Among the prominent Hāshimites during the early caliphate was 'Abd Allāh b. Ja'far b. Abī Ṭālib (d. 80/699). Born during his parents' emigration to Ethiopia, he became after his father's death at Mu'ta closely attached to his uncle 'Alī whose daughter Zaynab, grand-daughter of Muḥammad, he married. During 'Alī's caliphate he belonged, together with his cousins al-Ḥasan, al-Ḥusayn, and Muḥammad b. al-Ḥanafiyya, to the intimate family circle on whose advice and aid the caliph relied.(58) Together with al-Ḥasan and al-Ḥusayn he washed the body of 'Alī at his funeral. (59)Al-Ḥasan first intimated his decision to write Mu'āwiya seeking peace to al-Ḥusayn and him(60), and jointly with the Prophet's grandsons he departed from Kufa for Medina(61).
While the relations of al-Ḥasan and al-Ḥusayn with Mu'āwiya always remained hostile, 'Abd Allāh b. Ja'far now sincerely abandoned all political ambitions and let himself be most extravagantly paid by the caliph for his positive attitude to the outcome of the fitna.
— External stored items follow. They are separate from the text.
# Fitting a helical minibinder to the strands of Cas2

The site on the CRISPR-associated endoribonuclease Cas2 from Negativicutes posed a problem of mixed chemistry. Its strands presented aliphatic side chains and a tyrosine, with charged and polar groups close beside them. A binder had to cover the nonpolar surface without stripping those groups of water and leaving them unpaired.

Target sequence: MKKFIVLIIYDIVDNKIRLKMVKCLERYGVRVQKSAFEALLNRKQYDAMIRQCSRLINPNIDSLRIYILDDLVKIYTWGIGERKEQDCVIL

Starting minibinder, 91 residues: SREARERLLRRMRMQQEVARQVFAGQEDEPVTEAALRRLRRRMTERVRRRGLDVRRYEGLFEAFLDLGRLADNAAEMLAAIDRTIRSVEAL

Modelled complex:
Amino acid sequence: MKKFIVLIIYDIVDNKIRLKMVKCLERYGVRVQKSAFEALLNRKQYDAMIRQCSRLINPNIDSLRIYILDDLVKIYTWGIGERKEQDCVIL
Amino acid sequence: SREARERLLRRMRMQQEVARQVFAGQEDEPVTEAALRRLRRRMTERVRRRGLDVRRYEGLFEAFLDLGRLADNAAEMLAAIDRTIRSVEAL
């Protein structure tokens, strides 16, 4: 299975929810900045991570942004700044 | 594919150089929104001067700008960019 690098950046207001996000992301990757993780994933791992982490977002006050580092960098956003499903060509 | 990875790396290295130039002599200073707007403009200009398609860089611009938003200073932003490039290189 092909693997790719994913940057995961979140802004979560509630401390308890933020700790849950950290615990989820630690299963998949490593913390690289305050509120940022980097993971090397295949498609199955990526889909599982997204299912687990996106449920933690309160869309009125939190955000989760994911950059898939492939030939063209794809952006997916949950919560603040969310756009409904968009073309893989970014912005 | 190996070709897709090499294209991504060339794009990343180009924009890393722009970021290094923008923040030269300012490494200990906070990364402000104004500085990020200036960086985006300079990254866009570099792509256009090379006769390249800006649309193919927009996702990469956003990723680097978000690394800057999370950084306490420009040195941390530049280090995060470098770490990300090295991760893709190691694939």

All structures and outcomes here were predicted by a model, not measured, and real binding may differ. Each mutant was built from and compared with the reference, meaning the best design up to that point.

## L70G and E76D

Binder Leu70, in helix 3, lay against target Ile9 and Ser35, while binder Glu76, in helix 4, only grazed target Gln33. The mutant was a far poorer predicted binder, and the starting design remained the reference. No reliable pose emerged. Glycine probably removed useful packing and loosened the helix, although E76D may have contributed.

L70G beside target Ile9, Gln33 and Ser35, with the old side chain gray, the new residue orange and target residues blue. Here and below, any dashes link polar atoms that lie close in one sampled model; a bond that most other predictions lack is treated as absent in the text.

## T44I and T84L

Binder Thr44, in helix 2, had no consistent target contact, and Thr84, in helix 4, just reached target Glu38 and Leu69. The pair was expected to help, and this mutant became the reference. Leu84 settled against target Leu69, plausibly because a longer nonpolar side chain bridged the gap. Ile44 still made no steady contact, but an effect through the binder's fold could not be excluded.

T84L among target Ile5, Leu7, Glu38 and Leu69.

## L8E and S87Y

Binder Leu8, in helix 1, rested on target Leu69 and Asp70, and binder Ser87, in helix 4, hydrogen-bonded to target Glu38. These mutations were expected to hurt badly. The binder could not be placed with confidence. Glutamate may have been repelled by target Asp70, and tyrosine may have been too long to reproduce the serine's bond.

Mu'āwiya, whom he regularly visited, is said to have granted him a million dirhams annually arousing the envy of some of the Qurayshite aristocrats who had backed the Umayyad cause during the fitna but received much smaller gifts.(62) The reason for Mu'awiya's munificence towards 'Abd Allāh was evidently in part his satisfaction at having secured the friendly disposition of a prominent Hāshimite so closely associated with 'AlĪ and partly his appreciation of the fact that 'Abd Allāh would spend most of the money for lavish gifts in Medinan society. 'Abd Allāh b. Ja'far became known as one of the generous patrons of poets, musicians, and singers, male and female, assembled in Medina. When Yazīd succeeded Mu'āwiya as caliph, he increased the amount given to the Ṭālibid by this father fourfold. Questioned about this huge expense, he said: "He will distribute his money. Thus my gift to him is my gift to the people of Medina."(63)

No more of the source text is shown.